CapricornLessons from a three-year old (Capricorn, buddy’s kid)? There is a fine line between what’s real, what’s imagined, and what goes in a child’s brain. The Capricorn brain, at that. I had the kid a couple of hours, always good bait, just, he doesn’t always comply. Looking at the woman behind the counter at the store, I was thinking, “OK kid, turn up that smile. Impress her.” Kid stammered a few words, looked at me, as if he was frozen in fear, and then hid behind my leg. Nearly pulled my shorts down, tight grip, that one. However, moments later, on their playground, that kid was “On fire!” He lit out and was racing up and down the structures, easily crawling to a space that is three times his height, maybe even taller than that. No fear. But a blonde lady in front him? Frozen. I’m sure I had similar fear, only I was much older. There are times when we all freeze up. What I learned from that Capricorn kid? The freeze comes at the worst time, or, when I expected him to be a super-cute? My expectations — what I expected out of the Capricorn was unrealistic. “OK, kid, want to impress this person, so be cute.
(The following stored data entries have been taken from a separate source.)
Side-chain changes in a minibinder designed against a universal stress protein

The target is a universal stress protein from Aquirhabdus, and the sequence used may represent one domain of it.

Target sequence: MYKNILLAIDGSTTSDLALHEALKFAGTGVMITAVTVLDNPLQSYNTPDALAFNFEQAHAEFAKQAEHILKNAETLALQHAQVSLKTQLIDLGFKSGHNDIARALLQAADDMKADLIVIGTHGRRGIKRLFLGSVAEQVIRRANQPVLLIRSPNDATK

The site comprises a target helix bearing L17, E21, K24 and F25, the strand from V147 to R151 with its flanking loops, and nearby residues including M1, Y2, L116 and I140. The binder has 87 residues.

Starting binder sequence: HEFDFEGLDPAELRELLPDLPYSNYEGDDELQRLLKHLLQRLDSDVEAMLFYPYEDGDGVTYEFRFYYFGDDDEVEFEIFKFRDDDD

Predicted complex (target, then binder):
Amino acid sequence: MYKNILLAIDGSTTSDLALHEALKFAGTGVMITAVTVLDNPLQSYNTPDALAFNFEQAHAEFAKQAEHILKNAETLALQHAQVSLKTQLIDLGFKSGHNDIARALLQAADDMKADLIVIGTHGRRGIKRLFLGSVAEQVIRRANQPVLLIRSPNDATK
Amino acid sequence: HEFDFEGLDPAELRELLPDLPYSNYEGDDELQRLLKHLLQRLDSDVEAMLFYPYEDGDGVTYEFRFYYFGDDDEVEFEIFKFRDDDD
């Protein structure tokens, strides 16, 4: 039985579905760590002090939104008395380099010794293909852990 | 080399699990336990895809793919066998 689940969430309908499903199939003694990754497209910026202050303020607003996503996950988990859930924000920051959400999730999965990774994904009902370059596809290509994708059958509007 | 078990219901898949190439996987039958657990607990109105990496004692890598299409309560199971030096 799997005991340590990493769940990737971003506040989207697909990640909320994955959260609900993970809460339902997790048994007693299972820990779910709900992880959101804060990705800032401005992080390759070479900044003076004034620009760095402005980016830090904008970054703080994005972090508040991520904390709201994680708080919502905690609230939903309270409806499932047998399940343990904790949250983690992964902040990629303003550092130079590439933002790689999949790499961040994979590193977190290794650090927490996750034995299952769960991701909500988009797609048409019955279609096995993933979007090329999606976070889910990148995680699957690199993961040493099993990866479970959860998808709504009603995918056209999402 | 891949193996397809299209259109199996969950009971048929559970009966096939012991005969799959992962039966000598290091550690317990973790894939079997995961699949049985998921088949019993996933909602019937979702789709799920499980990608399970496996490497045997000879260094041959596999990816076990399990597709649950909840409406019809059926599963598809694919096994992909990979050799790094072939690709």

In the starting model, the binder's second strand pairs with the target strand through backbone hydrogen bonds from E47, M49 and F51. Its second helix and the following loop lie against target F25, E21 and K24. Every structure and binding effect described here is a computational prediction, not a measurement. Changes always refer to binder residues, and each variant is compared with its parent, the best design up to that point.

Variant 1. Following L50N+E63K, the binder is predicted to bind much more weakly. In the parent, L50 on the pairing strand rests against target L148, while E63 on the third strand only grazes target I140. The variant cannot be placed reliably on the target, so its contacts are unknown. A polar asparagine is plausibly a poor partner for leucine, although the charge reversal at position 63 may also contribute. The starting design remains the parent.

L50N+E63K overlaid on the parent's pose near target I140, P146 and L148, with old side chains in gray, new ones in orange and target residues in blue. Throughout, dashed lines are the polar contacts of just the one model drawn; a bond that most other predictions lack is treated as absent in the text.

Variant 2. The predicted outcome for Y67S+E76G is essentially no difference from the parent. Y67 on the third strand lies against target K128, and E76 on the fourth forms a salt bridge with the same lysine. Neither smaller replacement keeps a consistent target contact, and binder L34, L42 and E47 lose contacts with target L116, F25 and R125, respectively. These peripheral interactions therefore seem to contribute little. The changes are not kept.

Now.” Yeah, doesn’t work like that. Careful with what we expect others to do for us.

Aquarius

AquariusNo one ever seems to read the horoscopes that come out on holidays like this. Frankly, I’d agree, as I would be too busy with Fourth of July parties, celebrations, BBQ, and fireworks. Merely distractions, but then, we all need so distractions. There is a summer “downturn” in my business, and that is clearly seasonal. The astrology business is a tad strange like, dependent on seasons and patterns in the shift of the Sun and the Moon — plus the other planets. It’s how it goes. Because I’m used to the seasonal shift, I’ve learned to work in concert with it.
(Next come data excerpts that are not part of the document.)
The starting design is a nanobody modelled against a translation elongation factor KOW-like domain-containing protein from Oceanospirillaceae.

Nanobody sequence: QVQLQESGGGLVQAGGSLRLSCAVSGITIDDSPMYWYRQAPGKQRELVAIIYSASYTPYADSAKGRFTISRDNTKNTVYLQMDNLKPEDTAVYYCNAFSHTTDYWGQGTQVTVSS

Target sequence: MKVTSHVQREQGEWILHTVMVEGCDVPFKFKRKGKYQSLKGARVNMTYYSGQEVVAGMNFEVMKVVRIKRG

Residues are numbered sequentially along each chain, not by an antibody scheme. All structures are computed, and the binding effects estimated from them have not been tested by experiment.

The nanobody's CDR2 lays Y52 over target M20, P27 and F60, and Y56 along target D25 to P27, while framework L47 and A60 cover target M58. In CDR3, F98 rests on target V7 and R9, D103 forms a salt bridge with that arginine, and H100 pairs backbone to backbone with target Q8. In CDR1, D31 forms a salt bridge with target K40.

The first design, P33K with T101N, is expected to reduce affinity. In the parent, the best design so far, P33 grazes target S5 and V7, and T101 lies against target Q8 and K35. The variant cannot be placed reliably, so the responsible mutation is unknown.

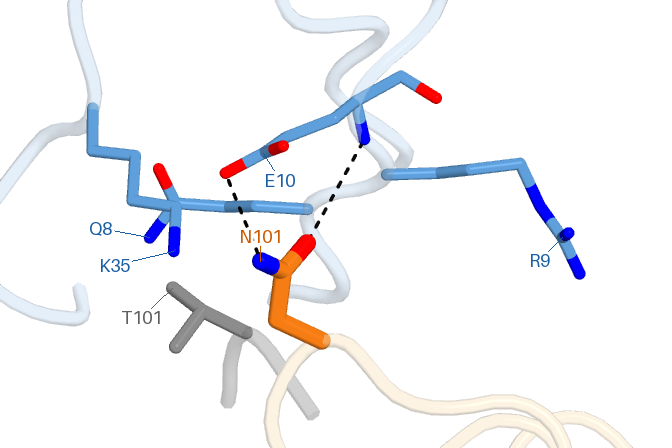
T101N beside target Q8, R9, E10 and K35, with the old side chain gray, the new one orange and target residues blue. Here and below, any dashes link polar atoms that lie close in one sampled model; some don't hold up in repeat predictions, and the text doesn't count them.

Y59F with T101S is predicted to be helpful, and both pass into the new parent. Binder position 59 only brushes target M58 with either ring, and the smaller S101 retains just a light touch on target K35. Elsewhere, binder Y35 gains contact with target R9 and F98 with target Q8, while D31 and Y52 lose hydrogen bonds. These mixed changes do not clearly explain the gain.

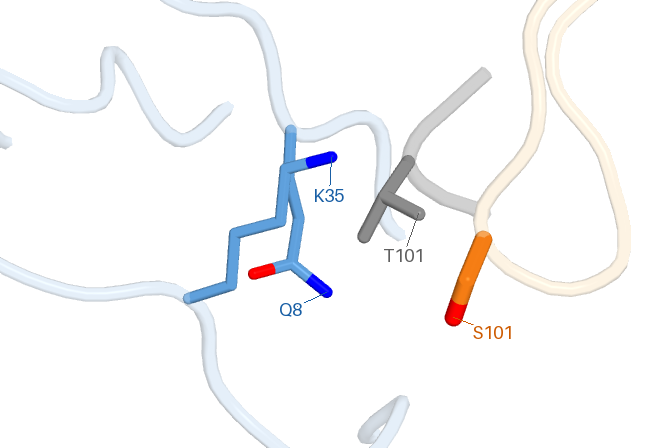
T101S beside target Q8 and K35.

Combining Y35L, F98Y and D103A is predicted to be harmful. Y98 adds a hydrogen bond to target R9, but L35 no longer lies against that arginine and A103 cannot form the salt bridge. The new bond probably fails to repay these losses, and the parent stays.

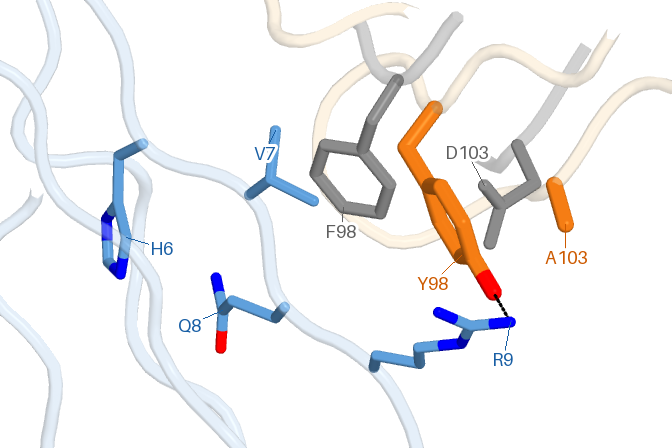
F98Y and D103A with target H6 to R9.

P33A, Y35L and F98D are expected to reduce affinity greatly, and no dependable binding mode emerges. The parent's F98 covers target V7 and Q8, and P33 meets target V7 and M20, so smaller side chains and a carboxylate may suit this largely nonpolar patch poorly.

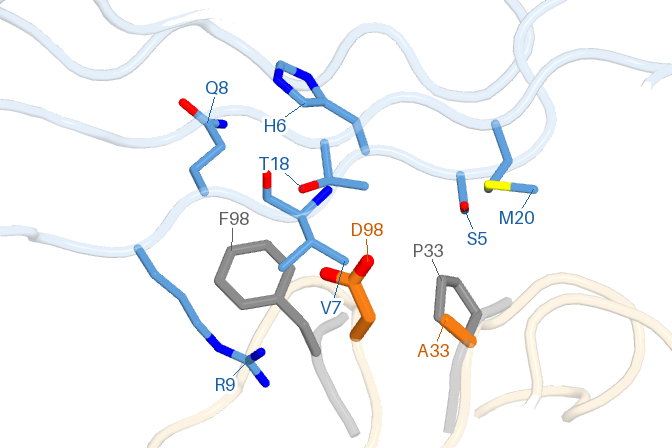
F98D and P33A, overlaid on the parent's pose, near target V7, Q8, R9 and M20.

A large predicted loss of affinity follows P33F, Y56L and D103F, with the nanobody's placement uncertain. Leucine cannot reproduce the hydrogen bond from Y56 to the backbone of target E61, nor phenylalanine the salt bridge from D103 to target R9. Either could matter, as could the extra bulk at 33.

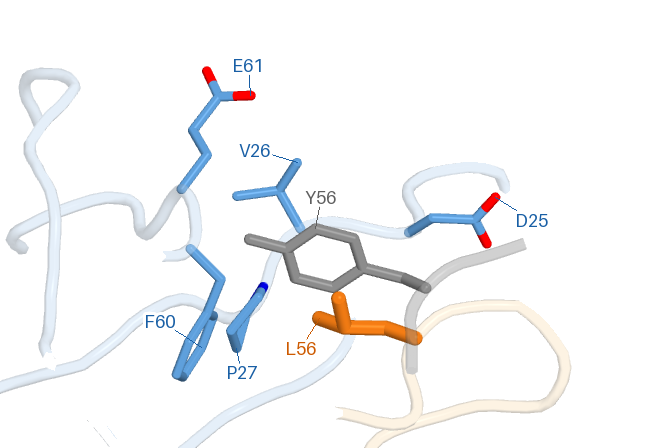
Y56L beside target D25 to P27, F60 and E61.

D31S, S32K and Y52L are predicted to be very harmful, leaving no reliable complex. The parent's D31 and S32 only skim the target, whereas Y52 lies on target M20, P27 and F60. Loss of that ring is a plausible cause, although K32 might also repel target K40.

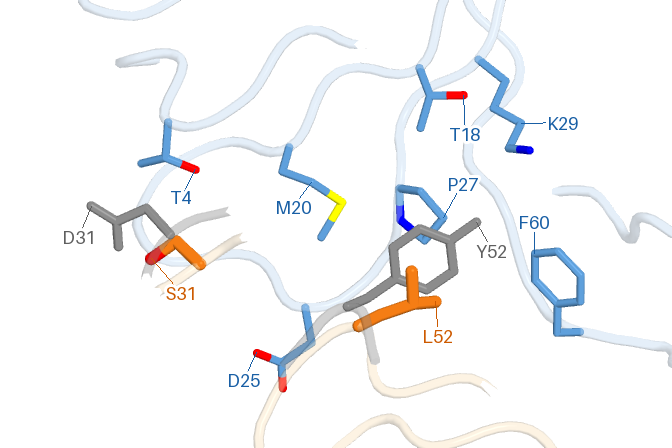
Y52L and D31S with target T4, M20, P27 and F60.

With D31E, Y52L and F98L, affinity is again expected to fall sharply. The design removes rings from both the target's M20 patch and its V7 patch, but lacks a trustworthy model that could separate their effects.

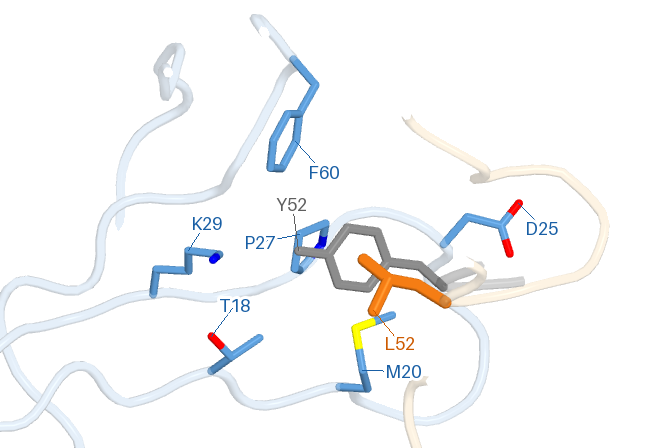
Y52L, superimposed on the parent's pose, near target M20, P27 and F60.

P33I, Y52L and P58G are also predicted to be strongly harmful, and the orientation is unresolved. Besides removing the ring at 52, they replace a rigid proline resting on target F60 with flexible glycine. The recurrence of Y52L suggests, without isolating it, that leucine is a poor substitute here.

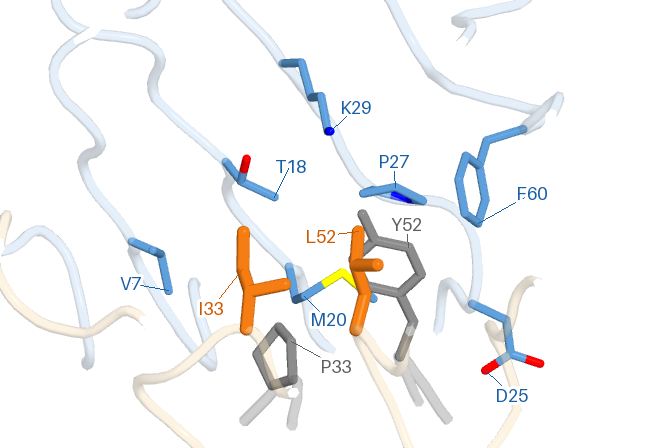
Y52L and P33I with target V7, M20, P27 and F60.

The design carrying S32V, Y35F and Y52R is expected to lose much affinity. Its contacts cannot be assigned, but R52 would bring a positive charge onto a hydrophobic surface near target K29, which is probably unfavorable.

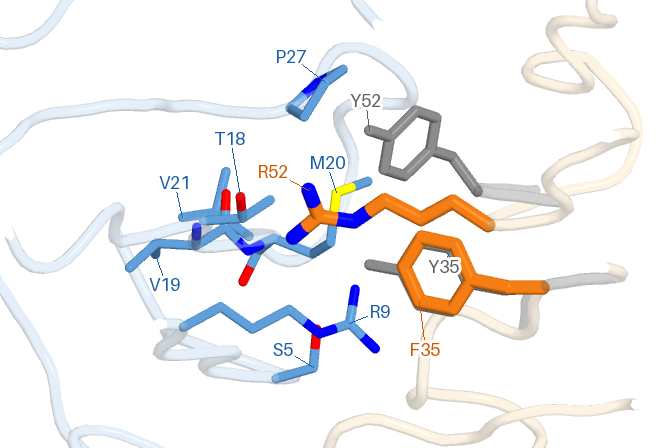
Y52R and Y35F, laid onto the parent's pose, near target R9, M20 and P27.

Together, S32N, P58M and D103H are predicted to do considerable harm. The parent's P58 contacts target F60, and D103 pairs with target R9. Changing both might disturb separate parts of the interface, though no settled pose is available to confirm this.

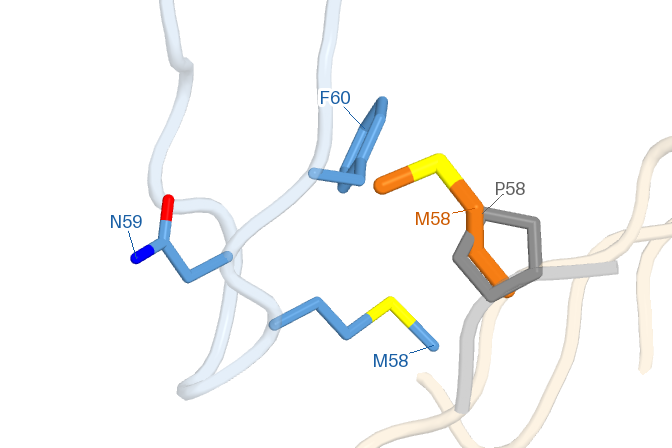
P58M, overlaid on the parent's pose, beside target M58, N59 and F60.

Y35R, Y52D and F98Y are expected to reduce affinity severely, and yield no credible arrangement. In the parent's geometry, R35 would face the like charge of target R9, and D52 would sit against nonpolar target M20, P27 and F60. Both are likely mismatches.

Harmonize with the seasons and understand that my business — the astrology business — slows down. Good time to fish. Summer doldrums, hot weather notwithstanding, good time to study, too. So fishing, reflection, and study. Good time for all three. Suddenly that seasonal decline in business looks like the time is filled up with other activities. As an Aquarius, this next week is filled with distractions, and there might be a seasonal slump. Good time to pursue other activities, like fishing, studying what we want to study, or just beach reading. Anything. Just some activity that is away from the daily routine. The stars suggest it.

Pisces

PiscesCertainly a challenge in inter-connected world, there’s an ever-increasing wealth of material about the age-old science of astrology. Careful that you’re not just clicking and liking something that seems to be nice worlds, but ultimately useless data about your sign. Careful that the material being cycled up for today’s Pisces isn’t leftover from yesterday’s Scorpio.

It happens.

We’ve seen it before. Careful, and here’s the real problem, for a few, very select Pisces, there’s a strong influence that will sway you to the left and to the right, and push you away from what you know is true. The old joke? Dead material, but applies in this case? “Is it real or is it Memorex?” The line was advertising copy that caught on, helping promote a certain brand of allegedly high-quality, but hopelessly analog, audio tape for recording music. Or re-recording music. I crossed the gap more than 20 years ago, moving from analog to all-digital, so the term, “tape it” really implies recording, but not in an analog sense; although, see, this where Pisces has to watch out, getting bogged down in details. Call me, and I’l record it. I’ll call it “taping” even though there is no tape, and the devices are not analog at all. These are two examples of words that night mean one thing, but there’s a Pisces layer of interpretation on top of that. That layer of interpretation? In part, that’s where the magic happens, but then, that’s also where the problems start.

Aries

AriesI got a backpack I’ve been using lately, older model, pulled out of the closet. Nothing too special, just laptop slot, padded pockets, and a few extra tags on it, as it’s been around. I was packing it up again for work. I noticed a feature I use,d maybe once or twice, but never used again, and forgot about: a sound port. Old-school wired earphones “sound port,” which, at the time, was a feature.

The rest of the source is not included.